What is required ▸
Check each line of the data for "acid" and select those that have it.

Stored dataset items

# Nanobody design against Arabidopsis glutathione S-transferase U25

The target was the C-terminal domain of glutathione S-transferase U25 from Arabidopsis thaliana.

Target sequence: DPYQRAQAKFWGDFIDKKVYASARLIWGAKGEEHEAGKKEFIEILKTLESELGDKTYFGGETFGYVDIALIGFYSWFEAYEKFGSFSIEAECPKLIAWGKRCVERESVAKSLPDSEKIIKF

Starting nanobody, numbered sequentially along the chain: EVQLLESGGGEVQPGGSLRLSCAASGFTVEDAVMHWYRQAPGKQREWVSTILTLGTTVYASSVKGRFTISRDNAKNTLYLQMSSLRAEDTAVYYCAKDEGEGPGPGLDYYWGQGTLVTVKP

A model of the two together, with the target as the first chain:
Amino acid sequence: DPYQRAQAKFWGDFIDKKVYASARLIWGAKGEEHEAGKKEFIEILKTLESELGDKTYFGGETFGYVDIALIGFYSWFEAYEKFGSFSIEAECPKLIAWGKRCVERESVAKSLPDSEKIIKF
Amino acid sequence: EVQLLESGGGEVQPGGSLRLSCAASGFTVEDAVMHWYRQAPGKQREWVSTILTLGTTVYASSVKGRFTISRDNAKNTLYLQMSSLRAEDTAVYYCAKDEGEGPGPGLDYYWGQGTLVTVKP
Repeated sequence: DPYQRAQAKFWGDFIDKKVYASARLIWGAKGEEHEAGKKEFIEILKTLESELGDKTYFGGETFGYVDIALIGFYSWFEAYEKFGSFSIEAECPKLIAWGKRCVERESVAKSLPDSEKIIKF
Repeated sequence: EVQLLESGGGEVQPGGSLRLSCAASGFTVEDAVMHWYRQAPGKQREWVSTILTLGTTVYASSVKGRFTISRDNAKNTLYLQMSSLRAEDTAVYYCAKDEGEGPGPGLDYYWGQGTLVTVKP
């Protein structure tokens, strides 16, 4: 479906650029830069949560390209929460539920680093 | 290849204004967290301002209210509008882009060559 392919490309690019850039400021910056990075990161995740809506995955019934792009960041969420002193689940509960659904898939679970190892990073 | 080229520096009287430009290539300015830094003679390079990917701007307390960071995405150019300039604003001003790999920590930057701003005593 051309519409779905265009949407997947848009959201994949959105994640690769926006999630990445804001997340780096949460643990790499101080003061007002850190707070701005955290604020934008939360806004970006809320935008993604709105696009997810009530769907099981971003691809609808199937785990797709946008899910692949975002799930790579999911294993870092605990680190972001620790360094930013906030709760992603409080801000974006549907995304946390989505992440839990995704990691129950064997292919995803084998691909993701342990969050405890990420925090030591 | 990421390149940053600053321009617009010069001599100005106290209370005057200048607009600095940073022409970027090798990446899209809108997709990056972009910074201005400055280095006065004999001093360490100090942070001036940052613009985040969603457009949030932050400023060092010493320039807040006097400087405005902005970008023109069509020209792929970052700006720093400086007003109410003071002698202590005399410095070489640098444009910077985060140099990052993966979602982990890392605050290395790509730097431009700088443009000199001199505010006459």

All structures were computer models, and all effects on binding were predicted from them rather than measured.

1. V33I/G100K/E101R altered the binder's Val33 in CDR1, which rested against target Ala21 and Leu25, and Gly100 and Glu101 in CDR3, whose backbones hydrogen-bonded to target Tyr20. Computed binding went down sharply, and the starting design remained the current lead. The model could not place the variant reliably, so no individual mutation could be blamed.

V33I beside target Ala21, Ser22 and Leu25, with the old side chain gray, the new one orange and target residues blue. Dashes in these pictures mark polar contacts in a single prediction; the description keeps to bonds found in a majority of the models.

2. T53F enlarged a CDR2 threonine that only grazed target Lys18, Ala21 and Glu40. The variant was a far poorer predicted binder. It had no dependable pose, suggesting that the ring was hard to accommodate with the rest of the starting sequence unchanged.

Your response ▸
Amino acid sequence: DPYQRAQAKFWGDFIDKKVYASARLIWGAKGEEHEAGKKEFIEILKTLESELGDKTYFGGETFGYVDIALIGFYSWFEAYEKFGSFSIEAECPKLIAWGKRCVERESVAKSLPDSEKIIKF
Amino acid sequence: EVQLLESGGGEVQPGGSLRLSCAASGFTVEDAVMHWYRQAPGKQREWVSTILTLGTTVYASSVKGRFTISRDNAKNTLYLQMSSLRAEDTAVYYCAKDEGEGPGPGLDYYWGQGTLVTVKP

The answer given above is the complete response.